In the scroll compressor, the outer diameter of the orbiting scroll end plate 32 (i.e., the distance from the outer periphery of the orbiting scroll end plate 32 to the centerline of the scroll compressor) is limited by the size of the housing 10. The outer diameter of the thrust portion 72 of the thrust plate 70 (i.e., the distance from the outer periphery of the thrust portion 72 to the centerline of the scroll compressor) is the difference between the outer diameter of the orbiting scroll end plate 32 and the radius of rotation of the compressor. The area of the thrust surface of the thrust portion 72 that contacts the orbiting scroll end plate 32 is an annular area between the outer diameter and the inner diameter of the thrust portion 72. The weight 80 needs to have a large size in order to provide a sufficient counter centrifugal force or inertial force to balance a part of the inertial force generated by the orbiting scroll.
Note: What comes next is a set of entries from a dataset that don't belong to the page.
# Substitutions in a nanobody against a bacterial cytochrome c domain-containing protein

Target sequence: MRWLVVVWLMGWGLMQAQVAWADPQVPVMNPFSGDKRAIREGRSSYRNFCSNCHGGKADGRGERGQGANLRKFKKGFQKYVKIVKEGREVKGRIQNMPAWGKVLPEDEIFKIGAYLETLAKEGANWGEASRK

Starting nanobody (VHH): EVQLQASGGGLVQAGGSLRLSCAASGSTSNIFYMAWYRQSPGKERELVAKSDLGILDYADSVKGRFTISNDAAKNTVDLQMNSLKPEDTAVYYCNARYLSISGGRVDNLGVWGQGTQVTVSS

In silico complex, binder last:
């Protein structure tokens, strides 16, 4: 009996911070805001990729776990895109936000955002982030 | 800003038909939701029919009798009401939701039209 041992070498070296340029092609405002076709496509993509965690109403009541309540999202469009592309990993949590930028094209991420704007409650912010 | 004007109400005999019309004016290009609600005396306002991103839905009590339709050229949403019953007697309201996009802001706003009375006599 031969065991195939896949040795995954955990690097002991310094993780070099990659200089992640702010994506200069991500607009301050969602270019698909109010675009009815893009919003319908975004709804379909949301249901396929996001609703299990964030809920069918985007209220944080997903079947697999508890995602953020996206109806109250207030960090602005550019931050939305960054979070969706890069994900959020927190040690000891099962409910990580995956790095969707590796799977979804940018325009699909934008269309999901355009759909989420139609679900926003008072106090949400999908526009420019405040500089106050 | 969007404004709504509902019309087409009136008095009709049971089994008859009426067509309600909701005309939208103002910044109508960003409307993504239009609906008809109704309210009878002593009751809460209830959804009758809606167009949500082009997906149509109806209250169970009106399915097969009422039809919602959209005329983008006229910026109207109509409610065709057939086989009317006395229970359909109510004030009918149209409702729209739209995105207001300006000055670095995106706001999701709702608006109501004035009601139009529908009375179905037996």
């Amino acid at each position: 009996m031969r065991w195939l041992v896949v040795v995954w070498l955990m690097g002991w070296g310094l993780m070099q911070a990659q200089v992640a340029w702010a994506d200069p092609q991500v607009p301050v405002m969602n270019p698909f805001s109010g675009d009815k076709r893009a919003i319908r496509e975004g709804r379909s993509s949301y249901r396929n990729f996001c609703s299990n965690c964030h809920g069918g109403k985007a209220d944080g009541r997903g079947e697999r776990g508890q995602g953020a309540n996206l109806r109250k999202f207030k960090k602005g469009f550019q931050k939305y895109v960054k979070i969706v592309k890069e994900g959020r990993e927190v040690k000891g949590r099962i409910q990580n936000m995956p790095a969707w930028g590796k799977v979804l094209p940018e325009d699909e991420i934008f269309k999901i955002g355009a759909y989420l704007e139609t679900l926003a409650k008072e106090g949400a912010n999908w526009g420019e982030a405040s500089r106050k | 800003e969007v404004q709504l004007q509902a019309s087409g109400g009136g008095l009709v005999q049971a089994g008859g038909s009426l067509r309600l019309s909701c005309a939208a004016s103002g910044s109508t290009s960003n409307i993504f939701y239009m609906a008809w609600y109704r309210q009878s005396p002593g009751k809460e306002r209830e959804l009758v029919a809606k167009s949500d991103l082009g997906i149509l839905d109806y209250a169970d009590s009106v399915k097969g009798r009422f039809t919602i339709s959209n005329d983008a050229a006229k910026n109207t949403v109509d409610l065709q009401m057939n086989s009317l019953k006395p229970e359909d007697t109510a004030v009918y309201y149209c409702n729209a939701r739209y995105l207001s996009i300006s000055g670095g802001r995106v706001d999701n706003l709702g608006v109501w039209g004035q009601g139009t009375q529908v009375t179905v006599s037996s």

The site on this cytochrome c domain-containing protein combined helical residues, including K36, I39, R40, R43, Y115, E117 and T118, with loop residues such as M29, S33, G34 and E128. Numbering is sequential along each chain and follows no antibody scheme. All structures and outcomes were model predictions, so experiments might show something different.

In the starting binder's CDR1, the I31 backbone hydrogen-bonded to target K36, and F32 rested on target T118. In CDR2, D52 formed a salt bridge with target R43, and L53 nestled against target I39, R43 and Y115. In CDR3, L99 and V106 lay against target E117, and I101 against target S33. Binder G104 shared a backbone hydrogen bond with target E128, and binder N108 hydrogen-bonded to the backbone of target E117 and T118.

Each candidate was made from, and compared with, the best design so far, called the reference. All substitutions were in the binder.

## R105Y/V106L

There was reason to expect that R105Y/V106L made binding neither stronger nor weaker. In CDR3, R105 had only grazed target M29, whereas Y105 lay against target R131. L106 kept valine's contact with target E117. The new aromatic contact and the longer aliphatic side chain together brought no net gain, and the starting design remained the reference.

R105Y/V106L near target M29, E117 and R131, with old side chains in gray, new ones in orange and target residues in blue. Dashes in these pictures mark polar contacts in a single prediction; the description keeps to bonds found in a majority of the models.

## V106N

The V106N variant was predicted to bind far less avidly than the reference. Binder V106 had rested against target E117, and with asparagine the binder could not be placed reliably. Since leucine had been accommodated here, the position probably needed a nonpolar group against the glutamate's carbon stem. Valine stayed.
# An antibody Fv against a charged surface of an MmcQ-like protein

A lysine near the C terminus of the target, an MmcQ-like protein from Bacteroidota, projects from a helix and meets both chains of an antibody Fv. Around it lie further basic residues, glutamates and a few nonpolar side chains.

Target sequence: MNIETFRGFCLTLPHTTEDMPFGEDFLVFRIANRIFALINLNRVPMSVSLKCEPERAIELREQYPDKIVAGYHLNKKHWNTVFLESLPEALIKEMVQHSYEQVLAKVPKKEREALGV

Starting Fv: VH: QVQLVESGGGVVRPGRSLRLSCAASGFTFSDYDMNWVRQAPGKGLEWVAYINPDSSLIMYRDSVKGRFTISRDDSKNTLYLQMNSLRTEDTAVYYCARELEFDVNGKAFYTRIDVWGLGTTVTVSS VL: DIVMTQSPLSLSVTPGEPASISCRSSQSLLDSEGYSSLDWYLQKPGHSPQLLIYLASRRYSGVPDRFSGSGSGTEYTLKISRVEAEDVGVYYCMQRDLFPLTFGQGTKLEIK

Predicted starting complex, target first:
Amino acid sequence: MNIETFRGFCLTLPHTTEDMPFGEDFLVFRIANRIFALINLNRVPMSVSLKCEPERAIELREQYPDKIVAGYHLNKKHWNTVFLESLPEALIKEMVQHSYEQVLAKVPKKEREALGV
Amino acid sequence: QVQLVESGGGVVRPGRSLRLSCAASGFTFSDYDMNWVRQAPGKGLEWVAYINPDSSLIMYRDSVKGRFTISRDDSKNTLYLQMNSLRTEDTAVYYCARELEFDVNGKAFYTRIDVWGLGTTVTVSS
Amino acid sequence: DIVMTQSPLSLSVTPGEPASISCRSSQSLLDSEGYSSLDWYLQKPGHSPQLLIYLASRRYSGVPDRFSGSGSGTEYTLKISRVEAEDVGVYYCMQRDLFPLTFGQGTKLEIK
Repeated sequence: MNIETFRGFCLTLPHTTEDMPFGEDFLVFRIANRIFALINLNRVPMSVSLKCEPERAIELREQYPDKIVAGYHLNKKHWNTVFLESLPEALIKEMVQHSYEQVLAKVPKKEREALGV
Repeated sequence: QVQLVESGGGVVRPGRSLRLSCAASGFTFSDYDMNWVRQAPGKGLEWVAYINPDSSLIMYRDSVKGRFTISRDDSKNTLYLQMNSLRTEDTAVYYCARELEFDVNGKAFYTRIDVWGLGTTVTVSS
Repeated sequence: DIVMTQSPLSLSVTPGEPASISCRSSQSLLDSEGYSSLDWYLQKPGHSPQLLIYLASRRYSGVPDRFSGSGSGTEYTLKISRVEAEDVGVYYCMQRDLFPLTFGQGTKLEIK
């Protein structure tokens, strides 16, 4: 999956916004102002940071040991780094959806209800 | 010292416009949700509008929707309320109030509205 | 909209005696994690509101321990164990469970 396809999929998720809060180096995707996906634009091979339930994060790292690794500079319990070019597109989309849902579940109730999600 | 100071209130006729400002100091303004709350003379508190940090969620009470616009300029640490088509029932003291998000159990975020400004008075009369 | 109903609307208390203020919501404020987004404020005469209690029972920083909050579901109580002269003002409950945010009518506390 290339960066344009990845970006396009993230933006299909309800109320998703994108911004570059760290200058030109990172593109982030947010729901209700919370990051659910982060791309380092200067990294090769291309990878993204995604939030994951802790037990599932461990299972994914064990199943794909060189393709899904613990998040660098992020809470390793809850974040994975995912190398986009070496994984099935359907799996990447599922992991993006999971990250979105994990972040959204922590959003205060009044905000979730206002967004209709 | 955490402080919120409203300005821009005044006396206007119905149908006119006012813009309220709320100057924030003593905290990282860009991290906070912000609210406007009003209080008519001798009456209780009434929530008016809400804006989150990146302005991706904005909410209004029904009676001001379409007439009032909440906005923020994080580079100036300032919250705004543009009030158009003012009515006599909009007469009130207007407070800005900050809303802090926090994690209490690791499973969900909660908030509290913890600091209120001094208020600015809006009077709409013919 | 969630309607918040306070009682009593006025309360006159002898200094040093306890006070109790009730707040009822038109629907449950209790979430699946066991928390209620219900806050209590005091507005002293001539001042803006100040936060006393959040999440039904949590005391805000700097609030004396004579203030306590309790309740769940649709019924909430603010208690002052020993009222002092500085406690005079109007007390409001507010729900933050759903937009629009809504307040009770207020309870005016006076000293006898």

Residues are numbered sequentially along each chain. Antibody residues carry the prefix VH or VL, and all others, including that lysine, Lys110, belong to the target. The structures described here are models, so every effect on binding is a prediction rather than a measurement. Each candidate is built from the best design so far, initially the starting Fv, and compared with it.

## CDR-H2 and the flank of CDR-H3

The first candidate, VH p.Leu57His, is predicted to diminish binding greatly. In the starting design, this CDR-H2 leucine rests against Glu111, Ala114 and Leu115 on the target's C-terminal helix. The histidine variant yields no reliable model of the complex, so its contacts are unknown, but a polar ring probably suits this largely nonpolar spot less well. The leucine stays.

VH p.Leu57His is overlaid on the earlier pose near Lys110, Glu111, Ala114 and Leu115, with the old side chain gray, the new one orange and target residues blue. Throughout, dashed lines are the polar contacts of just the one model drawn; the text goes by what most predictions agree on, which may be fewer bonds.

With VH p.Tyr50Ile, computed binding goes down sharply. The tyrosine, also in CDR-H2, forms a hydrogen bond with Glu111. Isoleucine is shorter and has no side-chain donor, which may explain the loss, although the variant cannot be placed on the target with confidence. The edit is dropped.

In this case, the inner diameter of the thrust plate 70 needs to be set large enough to provide the required space for the balance weight 80, thereby making the area of the thrust surface of the thrust plate 70 small and the pressure of the thrust surface increasing. This may cause the thrust portion 72 to be easily worn, and the thrust portion may not be able to stably and reliably secure the axial seal between the fixed scroll and the movable scroll, affecting the operation stability of the scroll compressor.

Furthermore, during normal operation of the scroll compressor, the unloading bushing 62 and the drive bearing are in surface contact with each other and do not interfere with each other. However, since the weight of the weight 80 fixed to the unloading bushing 62 is large, the unloading bushing 62 receives a bending moment applied by the weight 80 to come into edge contact with the driving bearing, which causes abrasion of the driving bearing, affecting the service life of the driving bearing.

In order to solve the above problems, the present inventors have conceived an improved scroll compressor. The scroll compressor according to the present utility model will be described in further detail with reference to the accompanying drawings, wherein like reference numerals denote like parts, and a detailed description of the parts will be omitted.

The thickness of at least a portion of the orbiting scroll blade of the orbiting scroll of the compression mechanism of the scroll compressor according to the present utility model may be smaller than the thickness of at least a portion of the non-orbiting scroll blade of the non-orbiting scroll. Referring to fig. 3a and 3b, the orbiting scroll blade 34a of the orbiting scroll of the compression mechanism of the scroll compressor according to the first embodiment of the present utility model may have a constant thickness along the axial length, and the constant thickness of the orbiting scroll blade 34a may be smaller than that of the non-orbiting scroll blade 24. In the present application, "the thickness of at least a portion of the orbiting scroll blade is smaller than the thickness of at least a portion of the non-orbiting scroll blade" may refer to: the thickness of at least a portion of the orbiting scroll blade is less than the thickness of a portion of the non-orbiting scroll blade corresponding to the position of the at least a portion of the orbiting scroll blade in the direction of the scroll line and/or in the direction of the scroll axis.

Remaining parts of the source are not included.